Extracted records
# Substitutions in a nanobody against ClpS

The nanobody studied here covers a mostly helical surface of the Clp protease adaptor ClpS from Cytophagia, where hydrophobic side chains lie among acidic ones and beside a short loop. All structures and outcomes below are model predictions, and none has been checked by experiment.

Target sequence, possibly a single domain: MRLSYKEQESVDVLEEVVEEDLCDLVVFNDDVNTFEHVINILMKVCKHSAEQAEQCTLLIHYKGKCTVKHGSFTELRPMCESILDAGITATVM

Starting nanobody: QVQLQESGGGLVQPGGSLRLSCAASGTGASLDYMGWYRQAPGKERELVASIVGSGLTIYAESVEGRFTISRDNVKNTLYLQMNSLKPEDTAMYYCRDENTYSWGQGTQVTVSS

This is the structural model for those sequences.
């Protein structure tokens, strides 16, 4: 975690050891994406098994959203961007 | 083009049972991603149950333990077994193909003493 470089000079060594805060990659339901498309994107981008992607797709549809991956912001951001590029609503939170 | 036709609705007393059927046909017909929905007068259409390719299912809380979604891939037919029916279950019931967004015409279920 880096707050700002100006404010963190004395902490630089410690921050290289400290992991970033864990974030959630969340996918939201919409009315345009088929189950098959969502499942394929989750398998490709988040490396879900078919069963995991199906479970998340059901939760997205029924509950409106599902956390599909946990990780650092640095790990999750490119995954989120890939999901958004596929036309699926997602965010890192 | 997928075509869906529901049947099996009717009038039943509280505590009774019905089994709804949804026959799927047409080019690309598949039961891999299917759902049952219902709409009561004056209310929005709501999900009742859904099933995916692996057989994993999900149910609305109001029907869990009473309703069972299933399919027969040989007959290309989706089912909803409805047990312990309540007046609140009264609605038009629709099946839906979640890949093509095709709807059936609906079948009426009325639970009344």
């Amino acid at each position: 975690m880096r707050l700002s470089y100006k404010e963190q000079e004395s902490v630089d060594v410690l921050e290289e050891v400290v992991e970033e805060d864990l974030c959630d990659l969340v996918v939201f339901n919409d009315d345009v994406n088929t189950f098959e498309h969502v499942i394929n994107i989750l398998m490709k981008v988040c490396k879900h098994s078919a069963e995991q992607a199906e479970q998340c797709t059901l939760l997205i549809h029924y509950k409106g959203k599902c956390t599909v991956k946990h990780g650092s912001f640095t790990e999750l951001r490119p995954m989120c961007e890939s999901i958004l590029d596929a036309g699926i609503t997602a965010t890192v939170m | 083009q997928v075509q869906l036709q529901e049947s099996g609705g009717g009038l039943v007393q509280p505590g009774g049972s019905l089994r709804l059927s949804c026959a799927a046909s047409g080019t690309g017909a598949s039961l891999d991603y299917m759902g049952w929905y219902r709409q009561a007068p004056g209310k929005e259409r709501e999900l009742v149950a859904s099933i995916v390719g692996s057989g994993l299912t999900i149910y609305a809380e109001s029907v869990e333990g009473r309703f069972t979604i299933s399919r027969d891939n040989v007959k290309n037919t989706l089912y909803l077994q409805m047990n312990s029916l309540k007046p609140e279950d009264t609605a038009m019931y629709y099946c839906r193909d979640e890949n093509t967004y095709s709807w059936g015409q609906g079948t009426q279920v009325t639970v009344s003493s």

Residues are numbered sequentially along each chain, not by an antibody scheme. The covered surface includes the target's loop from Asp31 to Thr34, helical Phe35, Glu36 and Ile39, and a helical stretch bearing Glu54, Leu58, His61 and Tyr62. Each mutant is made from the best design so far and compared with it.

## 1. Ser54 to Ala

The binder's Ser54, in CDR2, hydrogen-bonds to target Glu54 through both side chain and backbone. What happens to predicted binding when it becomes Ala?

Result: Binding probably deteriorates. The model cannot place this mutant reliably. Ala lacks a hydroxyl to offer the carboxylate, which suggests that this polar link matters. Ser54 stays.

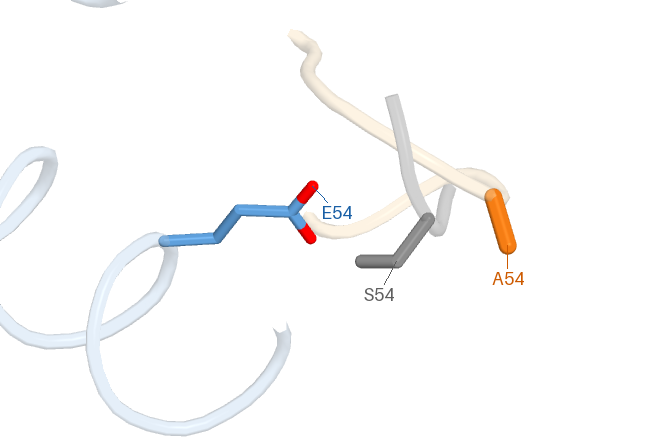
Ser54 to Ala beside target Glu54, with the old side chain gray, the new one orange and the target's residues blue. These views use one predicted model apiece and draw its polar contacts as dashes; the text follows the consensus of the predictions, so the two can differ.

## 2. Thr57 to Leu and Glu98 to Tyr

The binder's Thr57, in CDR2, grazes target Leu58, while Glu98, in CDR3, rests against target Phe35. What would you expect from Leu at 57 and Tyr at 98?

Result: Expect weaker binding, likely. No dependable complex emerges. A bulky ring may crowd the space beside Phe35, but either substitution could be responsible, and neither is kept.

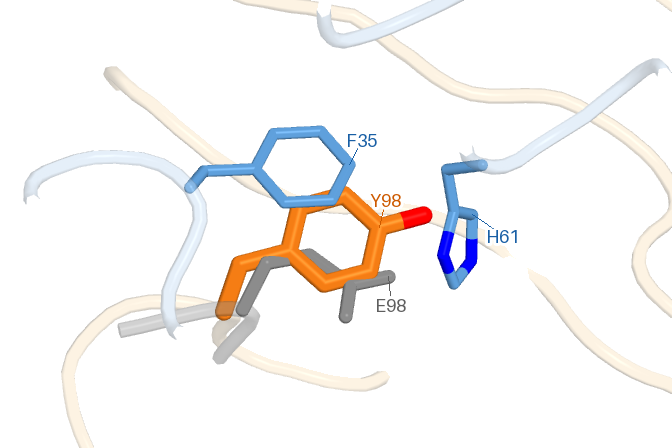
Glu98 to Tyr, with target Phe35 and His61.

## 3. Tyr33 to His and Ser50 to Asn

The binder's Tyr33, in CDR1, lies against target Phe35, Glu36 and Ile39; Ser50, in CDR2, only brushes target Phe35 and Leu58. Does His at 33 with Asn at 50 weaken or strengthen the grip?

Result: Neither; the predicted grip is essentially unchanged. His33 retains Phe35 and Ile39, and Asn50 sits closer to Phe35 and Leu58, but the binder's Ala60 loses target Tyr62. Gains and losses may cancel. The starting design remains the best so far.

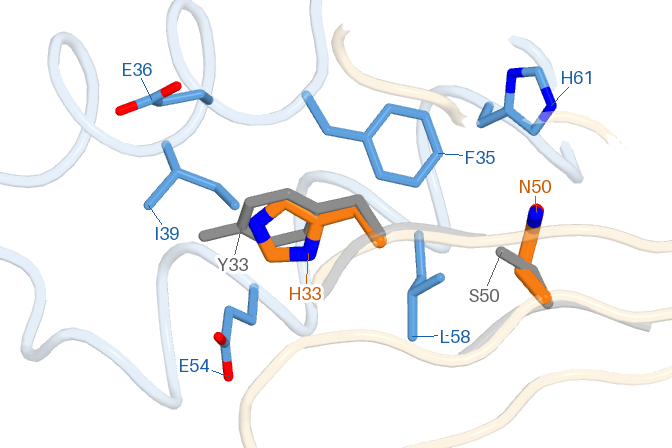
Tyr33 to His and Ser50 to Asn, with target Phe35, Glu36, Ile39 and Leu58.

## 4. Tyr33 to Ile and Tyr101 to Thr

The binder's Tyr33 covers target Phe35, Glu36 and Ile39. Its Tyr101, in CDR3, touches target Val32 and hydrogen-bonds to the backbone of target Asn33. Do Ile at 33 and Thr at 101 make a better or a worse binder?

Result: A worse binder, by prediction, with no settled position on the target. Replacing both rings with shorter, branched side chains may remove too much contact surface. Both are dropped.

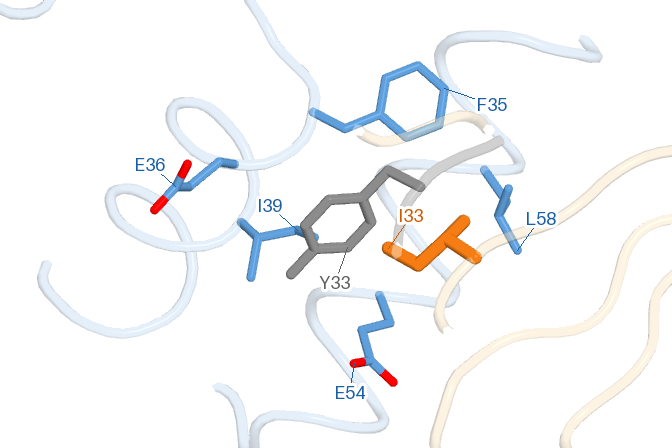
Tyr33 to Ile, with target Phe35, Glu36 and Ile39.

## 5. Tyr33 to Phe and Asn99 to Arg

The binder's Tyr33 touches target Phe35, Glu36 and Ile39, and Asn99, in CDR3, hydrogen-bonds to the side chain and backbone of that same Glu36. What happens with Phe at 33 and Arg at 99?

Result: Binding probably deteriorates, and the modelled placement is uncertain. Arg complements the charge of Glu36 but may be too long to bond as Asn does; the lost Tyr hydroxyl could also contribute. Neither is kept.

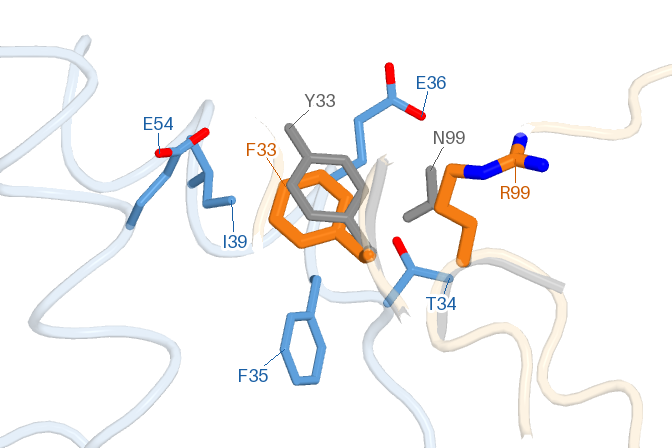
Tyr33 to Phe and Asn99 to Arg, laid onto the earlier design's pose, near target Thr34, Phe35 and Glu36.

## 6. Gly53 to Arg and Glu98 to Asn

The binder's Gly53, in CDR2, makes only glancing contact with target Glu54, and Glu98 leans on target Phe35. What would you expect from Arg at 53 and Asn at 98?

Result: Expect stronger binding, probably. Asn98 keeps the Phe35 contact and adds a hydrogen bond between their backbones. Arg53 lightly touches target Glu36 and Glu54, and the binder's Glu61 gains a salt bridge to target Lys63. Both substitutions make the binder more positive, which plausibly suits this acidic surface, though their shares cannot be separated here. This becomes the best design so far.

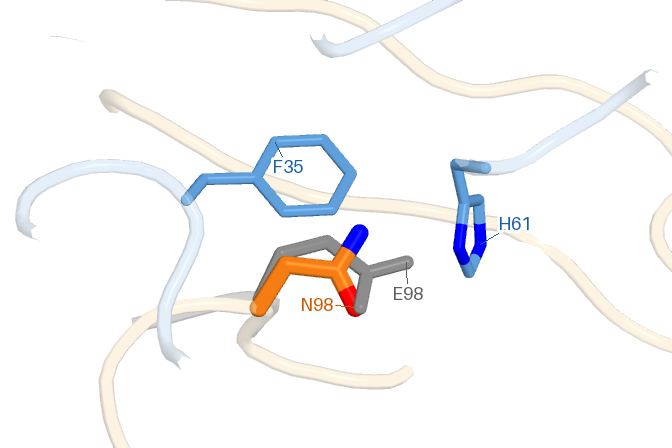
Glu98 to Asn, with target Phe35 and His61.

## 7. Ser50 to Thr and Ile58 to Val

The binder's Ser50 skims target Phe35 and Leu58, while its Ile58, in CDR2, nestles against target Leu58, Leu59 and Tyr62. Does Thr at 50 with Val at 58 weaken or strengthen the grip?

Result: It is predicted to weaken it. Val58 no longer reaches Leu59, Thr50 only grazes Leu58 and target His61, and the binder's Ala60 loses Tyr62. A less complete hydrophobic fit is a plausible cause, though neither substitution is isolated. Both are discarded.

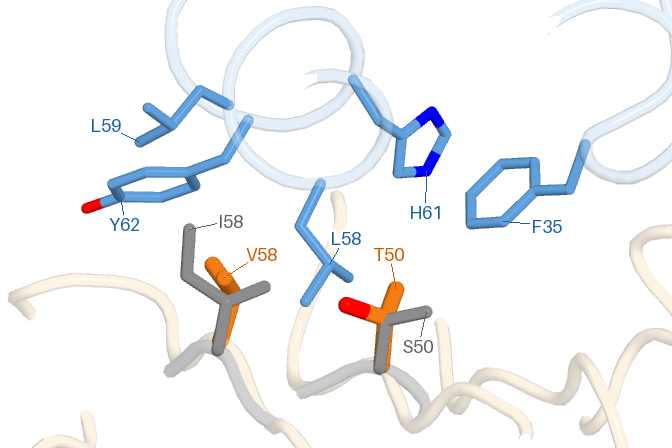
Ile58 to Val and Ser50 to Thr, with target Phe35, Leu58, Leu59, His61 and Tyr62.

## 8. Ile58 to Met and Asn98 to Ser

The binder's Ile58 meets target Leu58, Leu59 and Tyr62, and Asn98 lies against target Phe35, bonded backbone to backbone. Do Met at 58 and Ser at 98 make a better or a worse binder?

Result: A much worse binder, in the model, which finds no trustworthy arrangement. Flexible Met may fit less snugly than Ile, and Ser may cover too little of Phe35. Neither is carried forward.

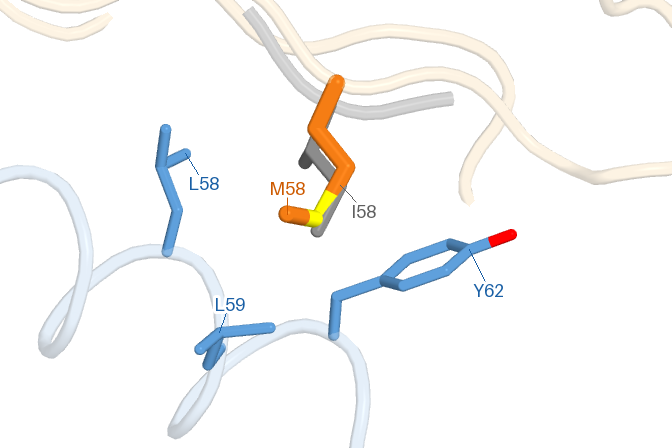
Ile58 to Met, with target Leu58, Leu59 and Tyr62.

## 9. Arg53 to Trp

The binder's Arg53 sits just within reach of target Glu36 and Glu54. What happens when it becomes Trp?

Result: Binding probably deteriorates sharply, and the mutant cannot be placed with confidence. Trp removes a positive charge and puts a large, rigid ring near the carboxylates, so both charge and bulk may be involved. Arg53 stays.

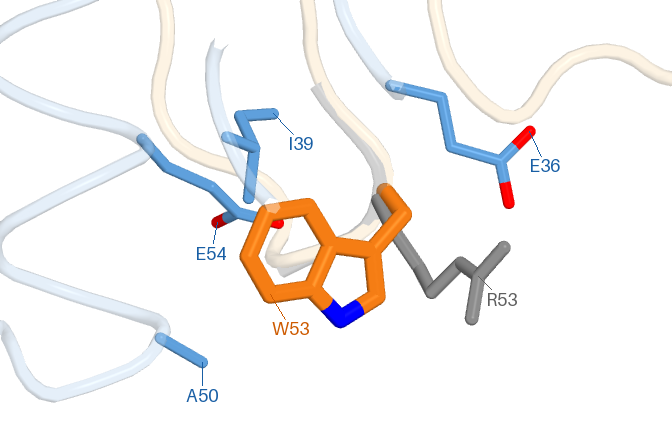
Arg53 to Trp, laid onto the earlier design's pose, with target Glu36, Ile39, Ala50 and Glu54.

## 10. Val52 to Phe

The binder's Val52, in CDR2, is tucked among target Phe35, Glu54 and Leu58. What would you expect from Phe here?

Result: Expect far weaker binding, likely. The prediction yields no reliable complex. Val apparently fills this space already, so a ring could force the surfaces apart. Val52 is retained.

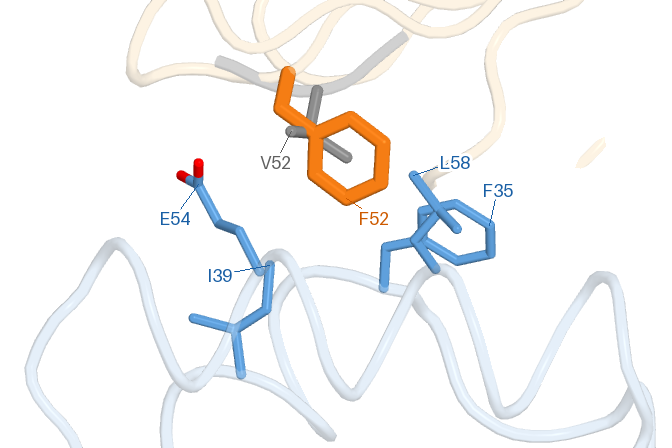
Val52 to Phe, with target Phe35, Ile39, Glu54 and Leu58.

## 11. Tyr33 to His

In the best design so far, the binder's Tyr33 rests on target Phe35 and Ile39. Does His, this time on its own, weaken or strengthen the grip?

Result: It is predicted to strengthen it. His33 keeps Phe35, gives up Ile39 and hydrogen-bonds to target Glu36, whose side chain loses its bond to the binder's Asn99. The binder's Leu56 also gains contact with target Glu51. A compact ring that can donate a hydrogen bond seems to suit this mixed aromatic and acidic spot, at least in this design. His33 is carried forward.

*Task to complete*.
In the entries above, find the line with "## 6. Gly53 to Arg and Glu98 to Asn" and the line with "The binder's Gly53, in", then set down exactly those two and every line between them, nothing else.

*Completed exercise*.
## 6. Gly53 to Arg and Glu98 to Asn

The binder's Gly53, in CDR2, makes only glancing contact with target Glu54, and Glu98 leans on target Phe35. What would you expect from Arg at 53 and Asn at 98?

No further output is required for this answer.